Доступность свободного арахидоната в клетках и, таким образом, биосинтез лейкотриенов и других эйкозаноидов, включая простагландины, жестко контролируется регулируемым действием фосфолипазы A2s (PLA2s), высвобождающей эту жирную кислоту путем гидролиза sn-2-эфира глицерофосфолипидов присутствуют в качестве основных компонентов клеточных мембран. Клетки млекопитающих содержат множественные типы PLA2 (6), но общепринято, что цитозольная группа IVA PLA2-α (cPLA2-α, также известная как группа IVA PLA2, PLA2G4A) играет ключевую роль в опосредованном агонистом высвобождении арахидоната для биосинтеза эйкозаноидов. Это основано на исследованиях с ингибиторами cPLA2-α (7-10) и cPLA2-α-дефицитными мышами (11-13). Геном млекопитающих также кодирует 10 секретируемых PLA2 (sPLA2s). Роль этих ферментов в биосинтезе эйкозаноидов гораздо менее ясна. Нарушение гена V sPLA2 группы (PLA2G5) у мышей приводит к
50% -ному снижению количества продуцирования LTC4 и PGE2 в стимулированных зимозаном перитонеальных макрофагах (14). Было показано, что группы IIA, V и X sPLA2 координируются с cPLA2-α, чтобы увеличить выделение арахидоната из культивируемых клеток (15-20), но механизм этого координатного действия между cPLA2-α и sPLA2 неизвестен.
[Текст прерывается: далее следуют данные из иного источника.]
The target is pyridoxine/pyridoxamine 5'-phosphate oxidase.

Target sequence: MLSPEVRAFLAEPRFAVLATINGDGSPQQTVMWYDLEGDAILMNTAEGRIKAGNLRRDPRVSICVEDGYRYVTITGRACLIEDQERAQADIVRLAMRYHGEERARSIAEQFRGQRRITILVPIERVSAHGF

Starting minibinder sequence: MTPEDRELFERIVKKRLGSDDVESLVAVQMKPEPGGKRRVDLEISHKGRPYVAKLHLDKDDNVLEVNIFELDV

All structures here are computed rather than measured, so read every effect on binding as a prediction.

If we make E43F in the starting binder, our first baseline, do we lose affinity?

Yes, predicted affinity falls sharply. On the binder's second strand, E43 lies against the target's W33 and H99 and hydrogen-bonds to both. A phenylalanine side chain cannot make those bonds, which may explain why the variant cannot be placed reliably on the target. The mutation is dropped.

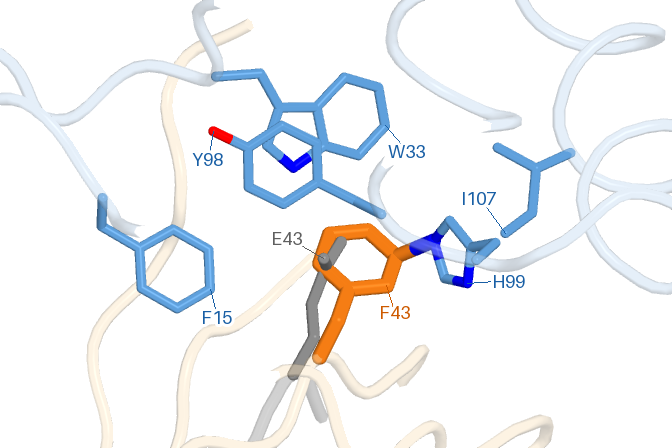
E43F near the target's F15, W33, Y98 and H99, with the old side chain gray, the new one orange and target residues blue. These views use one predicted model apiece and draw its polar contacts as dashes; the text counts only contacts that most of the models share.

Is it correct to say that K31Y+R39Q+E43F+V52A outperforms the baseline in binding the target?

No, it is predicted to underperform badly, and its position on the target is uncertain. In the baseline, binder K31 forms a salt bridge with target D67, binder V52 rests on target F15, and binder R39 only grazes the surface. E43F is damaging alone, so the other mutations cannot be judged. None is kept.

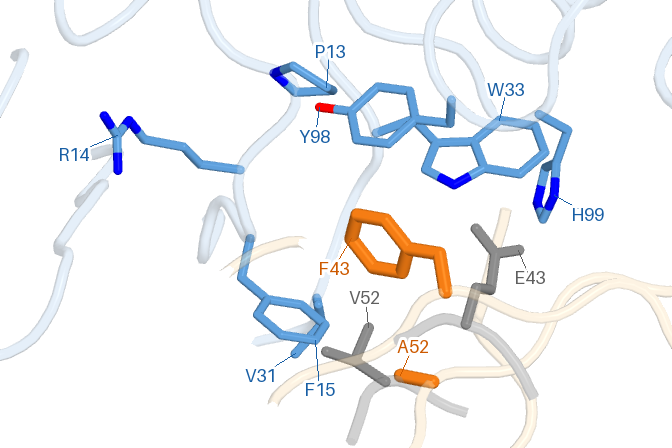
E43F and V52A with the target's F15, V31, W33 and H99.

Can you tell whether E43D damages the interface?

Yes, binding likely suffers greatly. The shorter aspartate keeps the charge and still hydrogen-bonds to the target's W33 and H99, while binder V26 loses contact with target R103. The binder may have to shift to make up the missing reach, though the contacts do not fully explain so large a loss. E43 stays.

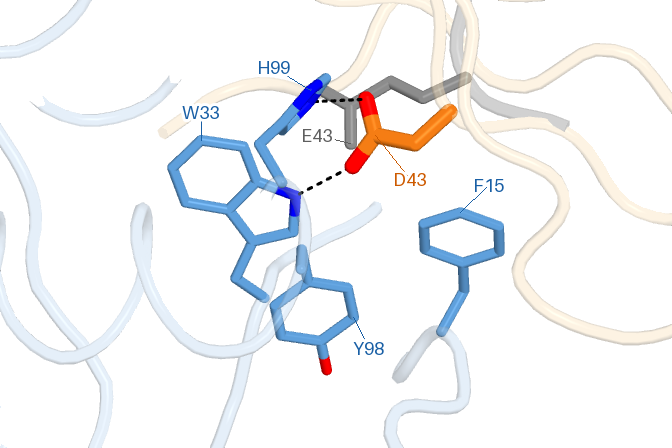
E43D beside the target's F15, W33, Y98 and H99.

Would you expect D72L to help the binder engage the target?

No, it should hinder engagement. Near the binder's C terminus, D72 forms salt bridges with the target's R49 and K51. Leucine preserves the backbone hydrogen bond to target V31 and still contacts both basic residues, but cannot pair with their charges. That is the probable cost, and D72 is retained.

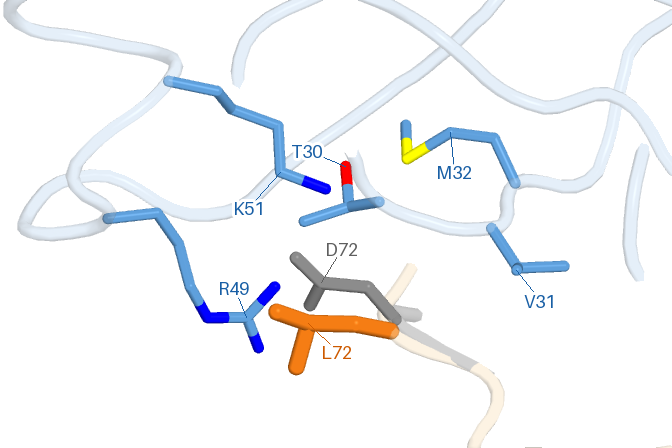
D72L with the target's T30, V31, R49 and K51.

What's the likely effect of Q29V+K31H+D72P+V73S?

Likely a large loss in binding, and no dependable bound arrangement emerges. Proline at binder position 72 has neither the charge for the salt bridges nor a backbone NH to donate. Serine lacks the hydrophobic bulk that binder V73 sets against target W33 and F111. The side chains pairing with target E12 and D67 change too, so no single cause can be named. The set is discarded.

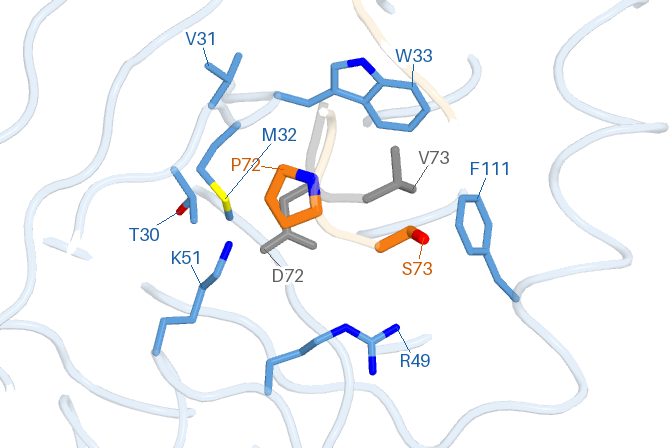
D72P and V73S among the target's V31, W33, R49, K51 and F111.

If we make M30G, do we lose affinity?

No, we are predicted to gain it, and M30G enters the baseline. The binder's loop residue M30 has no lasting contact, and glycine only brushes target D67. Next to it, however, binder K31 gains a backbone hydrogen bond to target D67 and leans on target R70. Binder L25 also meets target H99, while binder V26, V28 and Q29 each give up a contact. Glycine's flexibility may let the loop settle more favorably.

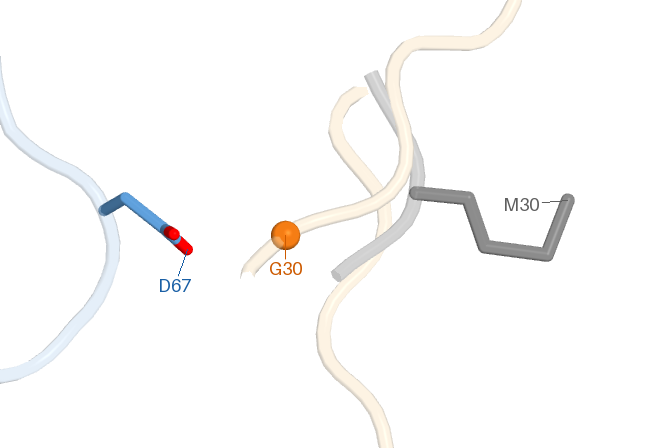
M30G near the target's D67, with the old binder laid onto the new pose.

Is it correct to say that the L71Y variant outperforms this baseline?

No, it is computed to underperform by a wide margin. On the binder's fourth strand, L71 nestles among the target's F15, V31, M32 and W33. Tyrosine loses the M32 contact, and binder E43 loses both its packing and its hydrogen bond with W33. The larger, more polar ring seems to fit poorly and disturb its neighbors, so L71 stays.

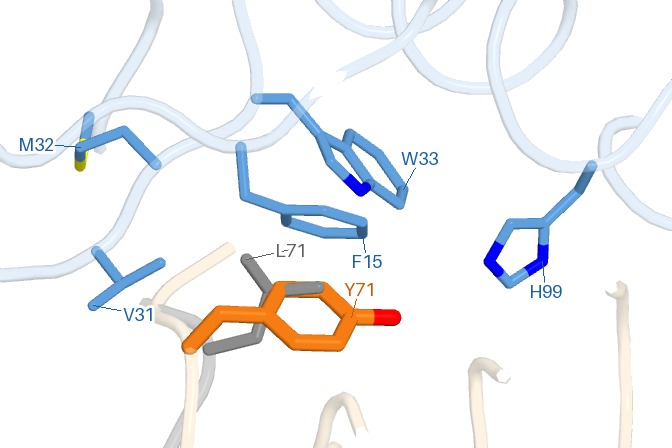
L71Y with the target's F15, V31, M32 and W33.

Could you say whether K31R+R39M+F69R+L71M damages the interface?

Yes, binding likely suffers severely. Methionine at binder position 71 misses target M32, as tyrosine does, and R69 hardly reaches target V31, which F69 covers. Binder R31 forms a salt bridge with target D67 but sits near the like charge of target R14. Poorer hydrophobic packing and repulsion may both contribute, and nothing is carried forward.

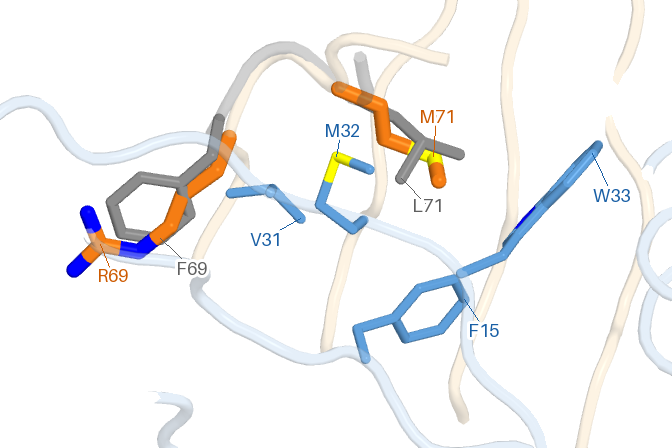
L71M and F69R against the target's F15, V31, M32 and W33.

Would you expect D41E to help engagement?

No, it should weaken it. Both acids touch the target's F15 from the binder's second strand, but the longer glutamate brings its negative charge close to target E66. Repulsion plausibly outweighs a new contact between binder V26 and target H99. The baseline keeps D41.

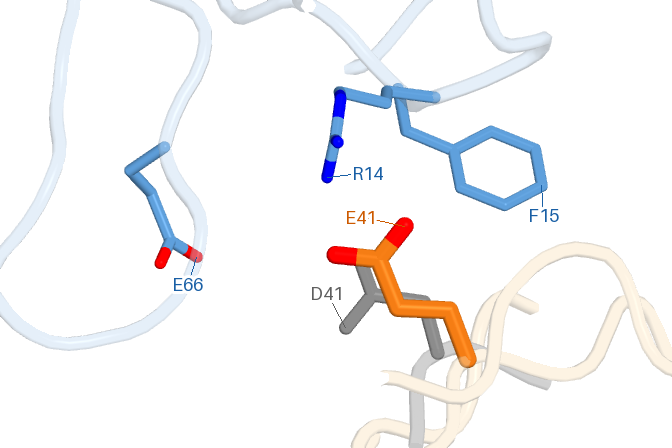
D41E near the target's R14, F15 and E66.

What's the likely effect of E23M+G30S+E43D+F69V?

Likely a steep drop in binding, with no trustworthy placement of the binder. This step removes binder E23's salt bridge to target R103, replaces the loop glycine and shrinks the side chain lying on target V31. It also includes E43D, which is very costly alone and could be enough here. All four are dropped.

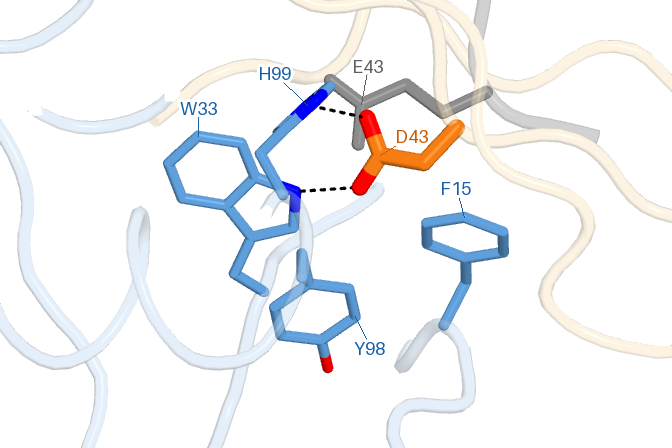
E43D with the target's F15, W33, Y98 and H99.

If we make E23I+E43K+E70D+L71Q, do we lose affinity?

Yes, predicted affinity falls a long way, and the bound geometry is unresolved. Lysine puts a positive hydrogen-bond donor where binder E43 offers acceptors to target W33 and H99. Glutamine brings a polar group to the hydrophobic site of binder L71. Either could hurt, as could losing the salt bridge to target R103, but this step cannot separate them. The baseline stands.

Систематическое исследование межфазных кинетических и связывающих свойств полного набора мышиных и человеческих sPLA2 показывает, что группа X sPLA2 (sPLA2-X; PLA2G10) выделяется как имеющая наибольшую активность фосфолиполиза при добавлении в культивируемые клетки (21, 22) , Исходя из этих данных и того факта, что sPLA2-X экспрессируется в человеческих (23, 24) и мышечных легких (это исследование), мы исследовали возможную роль sPLA2-X в модели астмы мышей путем образования sPLA2-X-дефицитного мышь для изучения воспаления и ремоделирования, вызванного аллергеном. В этом первоначальном исследовании мы исследовали модель заболевания животных, а не эксперименты с одиночными клеточными типами in vitro, поскольку sPLA2-X является секретируемым ферментом и может эффективно действовать внеклеточно во многих, если не во всех, типах клеток млекопитающих, чтобы высвободить арахидоновую кислоту. Поэтому исследования с культивируемыми клетками млекопитающих не могут пролить свет на поведение sPLA2-X в тканях. Это другая ситуация, чем с cPLA2-α, которая действует в цитоплазме.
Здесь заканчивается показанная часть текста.